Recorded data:
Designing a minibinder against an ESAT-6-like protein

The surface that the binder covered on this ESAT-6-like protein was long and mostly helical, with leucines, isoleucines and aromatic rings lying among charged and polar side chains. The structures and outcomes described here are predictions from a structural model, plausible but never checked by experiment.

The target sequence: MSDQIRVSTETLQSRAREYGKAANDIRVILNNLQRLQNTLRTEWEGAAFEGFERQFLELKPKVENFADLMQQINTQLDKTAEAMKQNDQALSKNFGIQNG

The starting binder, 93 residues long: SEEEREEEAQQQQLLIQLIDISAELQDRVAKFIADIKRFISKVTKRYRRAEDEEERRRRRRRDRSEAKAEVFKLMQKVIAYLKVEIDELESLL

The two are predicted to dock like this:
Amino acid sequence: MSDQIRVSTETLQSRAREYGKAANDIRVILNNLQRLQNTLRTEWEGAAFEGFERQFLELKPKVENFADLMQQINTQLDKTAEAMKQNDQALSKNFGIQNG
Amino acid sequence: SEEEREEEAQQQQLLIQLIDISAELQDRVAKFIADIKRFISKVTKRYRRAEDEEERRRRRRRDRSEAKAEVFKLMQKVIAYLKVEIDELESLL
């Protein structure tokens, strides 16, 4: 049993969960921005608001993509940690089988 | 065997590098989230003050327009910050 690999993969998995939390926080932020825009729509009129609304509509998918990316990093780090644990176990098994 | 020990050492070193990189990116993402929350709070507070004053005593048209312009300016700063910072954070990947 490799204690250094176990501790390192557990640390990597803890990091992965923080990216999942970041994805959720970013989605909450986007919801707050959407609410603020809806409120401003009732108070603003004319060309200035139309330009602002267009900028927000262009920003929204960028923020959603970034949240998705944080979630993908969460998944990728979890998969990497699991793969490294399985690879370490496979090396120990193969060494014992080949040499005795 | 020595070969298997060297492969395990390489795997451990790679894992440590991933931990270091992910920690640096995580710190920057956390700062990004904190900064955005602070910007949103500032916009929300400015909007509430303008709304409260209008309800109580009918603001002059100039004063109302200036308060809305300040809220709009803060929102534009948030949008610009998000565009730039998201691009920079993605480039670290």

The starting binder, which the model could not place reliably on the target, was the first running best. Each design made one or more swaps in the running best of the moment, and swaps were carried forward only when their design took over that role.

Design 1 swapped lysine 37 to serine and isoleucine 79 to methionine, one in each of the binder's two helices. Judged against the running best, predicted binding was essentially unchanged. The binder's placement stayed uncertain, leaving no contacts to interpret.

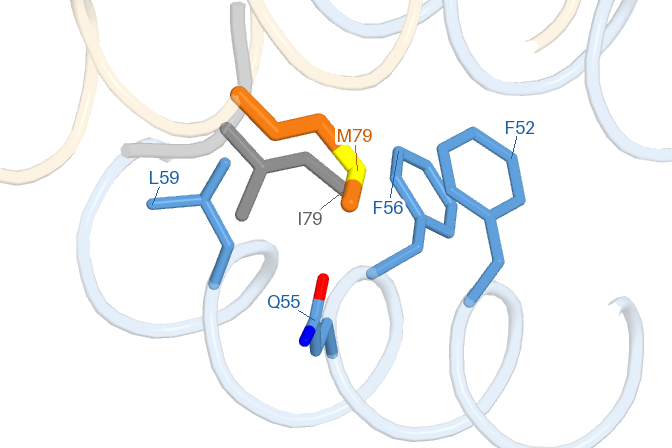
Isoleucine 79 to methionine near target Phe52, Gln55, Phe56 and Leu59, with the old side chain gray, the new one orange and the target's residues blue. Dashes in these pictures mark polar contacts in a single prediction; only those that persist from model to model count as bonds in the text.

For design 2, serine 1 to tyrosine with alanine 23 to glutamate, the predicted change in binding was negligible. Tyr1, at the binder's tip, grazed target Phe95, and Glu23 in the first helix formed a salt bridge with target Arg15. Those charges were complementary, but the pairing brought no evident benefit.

* * *

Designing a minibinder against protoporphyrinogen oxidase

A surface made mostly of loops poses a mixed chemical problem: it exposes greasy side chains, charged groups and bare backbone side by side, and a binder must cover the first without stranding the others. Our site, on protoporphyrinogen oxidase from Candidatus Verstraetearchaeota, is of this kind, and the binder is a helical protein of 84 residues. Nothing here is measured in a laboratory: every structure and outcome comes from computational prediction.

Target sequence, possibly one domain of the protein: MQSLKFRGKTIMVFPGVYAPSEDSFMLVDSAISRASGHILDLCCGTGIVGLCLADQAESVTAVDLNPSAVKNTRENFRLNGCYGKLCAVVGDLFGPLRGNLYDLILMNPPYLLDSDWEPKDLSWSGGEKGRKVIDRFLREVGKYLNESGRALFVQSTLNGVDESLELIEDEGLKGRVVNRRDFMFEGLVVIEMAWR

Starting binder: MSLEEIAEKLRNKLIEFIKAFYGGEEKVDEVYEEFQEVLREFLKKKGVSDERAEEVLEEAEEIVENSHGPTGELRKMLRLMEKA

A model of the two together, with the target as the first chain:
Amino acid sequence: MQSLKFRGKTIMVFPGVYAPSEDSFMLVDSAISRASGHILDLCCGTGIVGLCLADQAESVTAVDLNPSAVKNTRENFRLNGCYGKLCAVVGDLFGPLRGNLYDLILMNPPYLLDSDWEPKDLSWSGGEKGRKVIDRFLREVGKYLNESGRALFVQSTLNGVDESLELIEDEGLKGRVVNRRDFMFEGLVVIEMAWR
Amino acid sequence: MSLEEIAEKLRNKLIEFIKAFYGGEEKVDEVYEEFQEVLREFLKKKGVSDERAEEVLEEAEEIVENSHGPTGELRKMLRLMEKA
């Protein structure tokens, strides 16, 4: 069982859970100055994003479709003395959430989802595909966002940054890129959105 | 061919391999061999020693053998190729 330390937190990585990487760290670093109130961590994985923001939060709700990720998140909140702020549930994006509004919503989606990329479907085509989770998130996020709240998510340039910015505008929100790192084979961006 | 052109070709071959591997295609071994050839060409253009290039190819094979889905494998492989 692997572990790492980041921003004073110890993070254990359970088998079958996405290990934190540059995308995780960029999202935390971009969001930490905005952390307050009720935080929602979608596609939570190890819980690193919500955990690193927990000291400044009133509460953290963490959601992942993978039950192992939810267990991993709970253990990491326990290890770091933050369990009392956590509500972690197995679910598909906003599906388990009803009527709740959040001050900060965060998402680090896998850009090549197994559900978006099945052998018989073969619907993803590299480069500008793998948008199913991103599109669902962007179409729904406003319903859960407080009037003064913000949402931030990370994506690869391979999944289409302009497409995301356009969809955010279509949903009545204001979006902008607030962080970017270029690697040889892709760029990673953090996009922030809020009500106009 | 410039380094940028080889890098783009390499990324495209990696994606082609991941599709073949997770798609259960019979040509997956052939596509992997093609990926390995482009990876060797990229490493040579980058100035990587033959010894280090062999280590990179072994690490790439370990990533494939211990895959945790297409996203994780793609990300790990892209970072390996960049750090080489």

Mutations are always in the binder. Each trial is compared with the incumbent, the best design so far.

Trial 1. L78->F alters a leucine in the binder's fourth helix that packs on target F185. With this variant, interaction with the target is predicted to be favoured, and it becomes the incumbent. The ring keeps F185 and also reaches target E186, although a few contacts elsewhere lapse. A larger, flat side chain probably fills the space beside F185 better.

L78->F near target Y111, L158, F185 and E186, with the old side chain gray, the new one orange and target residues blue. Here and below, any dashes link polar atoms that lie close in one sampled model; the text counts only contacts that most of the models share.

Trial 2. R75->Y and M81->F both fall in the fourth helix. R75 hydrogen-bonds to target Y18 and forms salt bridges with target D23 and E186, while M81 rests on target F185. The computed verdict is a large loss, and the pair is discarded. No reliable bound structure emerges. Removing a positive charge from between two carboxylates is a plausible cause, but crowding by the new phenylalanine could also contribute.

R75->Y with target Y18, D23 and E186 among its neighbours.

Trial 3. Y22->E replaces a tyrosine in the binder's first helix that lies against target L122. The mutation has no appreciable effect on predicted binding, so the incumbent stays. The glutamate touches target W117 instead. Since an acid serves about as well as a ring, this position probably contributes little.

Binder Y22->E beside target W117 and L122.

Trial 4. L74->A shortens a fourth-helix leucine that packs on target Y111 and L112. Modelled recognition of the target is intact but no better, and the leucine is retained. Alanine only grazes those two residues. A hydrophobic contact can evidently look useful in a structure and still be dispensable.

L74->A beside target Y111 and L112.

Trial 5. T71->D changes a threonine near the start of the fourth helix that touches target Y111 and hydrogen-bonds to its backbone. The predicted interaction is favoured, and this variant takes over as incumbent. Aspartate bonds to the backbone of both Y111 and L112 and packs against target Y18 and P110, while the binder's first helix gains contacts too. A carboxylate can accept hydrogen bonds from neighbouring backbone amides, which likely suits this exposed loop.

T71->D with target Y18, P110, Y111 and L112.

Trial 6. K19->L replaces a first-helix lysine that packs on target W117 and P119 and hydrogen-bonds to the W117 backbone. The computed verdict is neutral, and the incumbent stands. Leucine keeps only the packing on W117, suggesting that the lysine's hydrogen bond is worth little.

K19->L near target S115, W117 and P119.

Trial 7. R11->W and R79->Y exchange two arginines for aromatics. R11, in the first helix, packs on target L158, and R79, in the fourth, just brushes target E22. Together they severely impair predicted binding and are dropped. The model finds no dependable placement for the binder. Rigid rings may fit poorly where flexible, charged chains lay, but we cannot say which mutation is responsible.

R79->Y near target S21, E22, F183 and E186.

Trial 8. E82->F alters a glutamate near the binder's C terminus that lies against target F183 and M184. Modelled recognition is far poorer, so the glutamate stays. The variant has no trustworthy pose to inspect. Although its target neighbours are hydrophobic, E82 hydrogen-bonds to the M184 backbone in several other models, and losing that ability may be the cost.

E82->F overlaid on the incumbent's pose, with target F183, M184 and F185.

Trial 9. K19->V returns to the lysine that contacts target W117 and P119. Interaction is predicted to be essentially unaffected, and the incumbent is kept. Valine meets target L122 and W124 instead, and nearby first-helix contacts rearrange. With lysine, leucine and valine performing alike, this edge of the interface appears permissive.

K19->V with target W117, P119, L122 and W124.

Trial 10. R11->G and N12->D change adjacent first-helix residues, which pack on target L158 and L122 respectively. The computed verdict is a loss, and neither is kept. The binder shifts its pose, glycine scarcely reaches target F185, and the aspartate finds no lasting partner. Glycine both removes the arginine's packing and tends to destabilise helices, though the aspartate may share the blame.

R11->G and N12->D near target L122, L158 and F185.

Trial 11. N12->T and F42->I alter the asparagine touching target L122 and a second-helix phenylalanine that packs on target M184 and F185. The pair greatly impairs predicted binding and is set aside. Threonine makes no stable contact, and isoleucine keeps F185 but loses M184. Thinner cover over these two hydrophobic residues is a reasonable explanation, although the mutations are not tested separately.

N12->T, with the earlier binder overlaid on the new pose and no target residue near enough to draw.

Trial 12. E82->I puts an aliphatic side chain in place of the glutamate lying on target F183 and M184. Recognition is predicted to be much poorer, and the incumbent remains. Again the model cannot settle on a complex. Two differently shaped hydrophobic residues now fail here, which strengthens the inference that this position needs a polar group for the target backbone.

---

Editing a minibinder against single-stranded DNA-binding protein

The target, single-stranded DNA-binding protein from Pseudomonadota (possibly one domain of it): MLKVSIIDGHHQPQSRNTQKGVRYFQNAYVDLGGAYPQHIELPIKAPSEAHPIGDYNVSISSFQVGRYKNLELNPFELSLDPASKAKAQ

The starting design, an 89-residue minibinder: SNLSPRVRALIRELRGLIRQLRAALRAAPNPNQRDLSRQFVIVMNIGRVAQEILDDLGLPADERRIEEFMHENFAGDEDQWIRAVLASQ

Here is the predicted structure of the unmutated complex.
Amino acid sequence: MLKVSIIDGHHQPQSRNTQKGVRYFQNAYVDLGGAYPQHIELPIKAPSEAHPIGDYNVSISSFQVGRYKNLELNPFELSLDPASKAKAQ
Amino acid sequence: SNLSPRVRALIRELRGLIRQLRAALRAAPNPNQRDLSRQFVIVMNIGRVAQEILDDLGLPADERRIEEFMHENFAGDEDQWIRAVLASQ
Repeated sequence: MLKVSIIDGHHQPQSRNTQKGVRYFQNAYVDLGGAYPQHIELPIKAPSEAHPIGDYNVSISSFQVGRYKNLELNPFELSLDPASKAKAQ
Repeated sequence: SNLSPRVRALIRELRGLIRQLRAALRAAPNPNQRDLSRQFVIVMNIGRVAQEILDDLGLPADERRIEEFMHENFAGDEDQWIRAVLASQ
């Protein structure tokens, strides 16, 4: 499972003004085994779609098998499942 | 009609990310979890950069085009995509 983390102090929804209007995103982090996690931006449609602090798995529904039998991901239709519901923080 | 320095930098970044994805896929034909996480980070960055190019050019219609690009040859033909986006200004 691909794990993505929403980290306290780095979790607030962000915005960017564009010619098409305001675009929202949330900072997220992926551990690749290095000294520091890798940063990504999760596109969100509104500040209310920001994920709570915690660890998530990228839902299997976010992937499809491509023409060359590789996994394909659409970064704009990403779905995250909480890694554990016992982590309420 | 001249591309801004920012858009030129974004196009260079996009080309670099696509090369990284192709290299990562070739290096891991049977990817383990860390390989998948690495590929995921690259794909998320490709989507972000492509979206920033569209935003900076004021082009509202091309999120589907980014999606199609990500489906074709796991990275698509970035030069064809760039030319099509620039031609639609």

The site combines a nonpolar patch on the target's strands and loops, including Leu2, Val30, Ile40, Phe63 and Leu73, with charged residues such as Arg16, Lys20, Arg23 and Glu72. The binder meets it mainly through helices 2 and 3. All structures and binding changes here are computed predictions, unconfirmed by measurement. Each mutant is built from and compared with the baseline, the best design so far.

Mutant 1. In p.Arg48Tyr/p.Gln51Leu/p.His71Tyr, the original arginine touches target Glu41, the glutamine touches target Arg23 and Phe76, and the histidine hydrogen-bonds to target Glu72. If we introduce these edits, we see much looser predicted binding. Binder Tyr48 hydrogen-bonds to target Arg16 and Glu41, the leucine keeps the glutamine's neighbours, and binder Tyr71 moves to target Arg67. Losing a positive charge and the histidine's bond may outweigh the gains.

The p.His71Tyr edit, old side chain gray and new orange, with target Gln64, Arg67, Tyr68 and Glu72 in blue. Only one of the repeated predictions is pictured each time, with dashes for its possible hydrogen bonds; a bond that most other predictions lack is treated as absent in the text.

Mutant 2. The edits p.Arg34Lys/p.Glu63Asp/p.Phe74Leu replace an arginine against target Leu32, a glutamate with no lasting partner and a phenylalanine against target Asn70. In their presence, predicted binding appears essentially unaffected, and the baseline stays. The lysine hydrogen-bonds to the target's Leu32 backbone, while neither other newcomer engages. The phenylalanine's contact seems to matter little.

▶ WORK REQUIRED: Provide the number of lines above in which the word "long" appears, with no further words.

▶ ANSWER TO THIS EXERCISE: 2